++++ Data to examine ++++

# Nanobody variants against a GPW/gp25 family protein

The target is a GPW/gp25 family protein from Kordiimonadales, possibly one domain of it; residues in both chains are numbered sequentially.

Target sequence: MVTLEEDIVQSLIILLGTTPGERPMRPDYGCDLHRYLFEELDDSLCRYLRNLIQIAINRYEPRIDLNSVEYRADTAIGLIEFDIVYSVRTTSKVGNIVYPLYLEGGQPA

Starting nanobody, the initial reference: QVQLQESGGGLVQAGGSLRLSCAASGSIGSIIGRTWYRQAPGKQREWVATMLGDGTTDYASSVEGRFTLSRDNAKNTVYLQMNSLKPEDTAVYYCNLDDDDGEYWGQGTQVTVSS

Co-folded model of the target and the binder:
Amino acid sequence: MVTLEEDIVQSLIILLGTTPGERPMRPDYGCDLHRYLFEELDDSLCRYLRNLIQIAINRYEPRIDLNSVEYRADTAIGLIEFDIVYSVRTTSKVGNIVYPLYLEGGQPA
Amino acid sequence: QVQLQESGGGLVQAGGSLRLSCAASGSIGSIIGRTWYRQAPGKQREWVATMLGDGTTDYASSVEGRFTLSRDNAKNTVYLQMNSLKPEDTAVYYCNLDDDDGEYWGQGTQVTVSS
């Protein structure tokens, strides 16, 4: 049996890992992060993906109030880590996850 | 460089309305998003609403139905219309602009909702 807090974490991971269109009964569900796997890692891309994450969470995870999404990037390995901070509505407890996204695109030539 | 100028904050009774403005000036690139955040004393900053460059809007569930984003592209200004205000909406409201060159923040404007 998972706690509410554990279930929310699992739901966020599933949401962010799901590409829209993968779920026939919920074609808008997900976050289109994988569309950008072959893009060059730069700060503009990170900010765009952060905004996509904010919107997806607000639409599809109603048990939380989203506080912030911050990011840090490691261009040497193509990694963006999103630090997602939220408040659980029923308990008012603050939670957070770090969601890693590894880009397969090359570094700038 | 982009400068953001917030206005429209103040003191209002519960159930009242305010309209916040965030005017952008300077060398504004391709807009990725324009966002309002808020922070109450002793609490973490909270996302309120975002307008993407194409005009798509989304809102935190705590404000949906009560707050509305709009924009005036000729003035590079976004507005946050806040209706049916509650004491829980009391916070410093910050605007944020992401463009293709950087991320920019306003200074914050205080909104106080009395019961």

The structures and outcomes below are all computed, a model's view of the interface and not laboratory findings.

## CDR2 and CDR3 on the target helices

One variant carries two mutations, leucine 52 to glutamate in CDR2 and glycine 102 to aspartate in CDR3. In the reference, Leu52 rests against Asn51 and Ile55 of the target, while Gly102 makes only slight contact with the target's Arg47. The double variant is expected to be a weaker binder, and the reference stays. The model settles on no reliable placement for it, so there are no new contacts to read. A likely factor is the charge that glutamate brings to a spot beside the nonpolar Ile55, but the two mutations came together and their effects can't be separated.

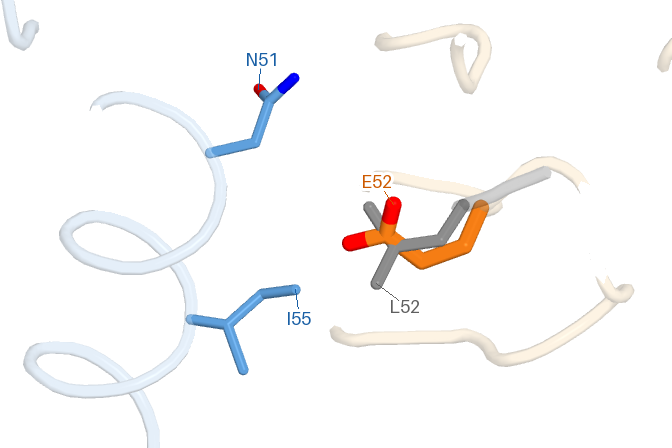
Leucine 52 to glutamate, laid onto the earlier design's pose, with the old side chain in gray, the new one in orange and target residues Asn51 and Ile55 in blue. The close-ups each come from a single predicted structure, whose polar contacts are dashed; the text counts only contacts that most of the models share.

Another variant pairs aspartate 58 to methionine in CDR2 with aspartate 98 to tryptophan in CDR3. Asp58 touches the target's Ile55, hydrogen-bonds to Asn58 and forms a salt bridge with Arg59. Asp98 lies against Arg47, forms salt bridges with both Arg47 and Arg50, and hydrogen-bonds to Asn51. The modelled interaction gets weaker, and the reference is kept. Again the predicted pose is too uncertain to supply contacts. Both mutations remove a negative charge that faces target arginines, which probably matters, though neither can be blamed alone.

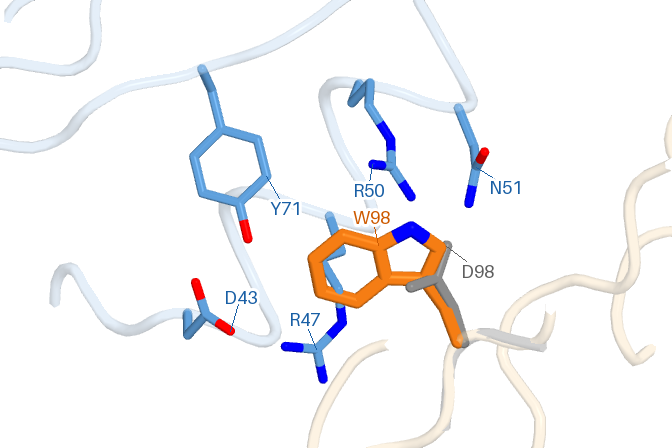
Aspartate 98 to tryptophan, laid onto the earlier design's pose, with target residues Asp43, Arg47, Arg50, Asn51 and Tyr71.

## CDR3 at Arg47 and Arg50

++++

Directions for this task:
An answer is complete only when it holds every line above containing the string "family".

Output below:
# Nanobody variants against a GPW/gp25 family protein
The target is a GPW/gp25 family protein from Kordiimonadales, possibly one domain of it; residues in both chains are numbered sequentially.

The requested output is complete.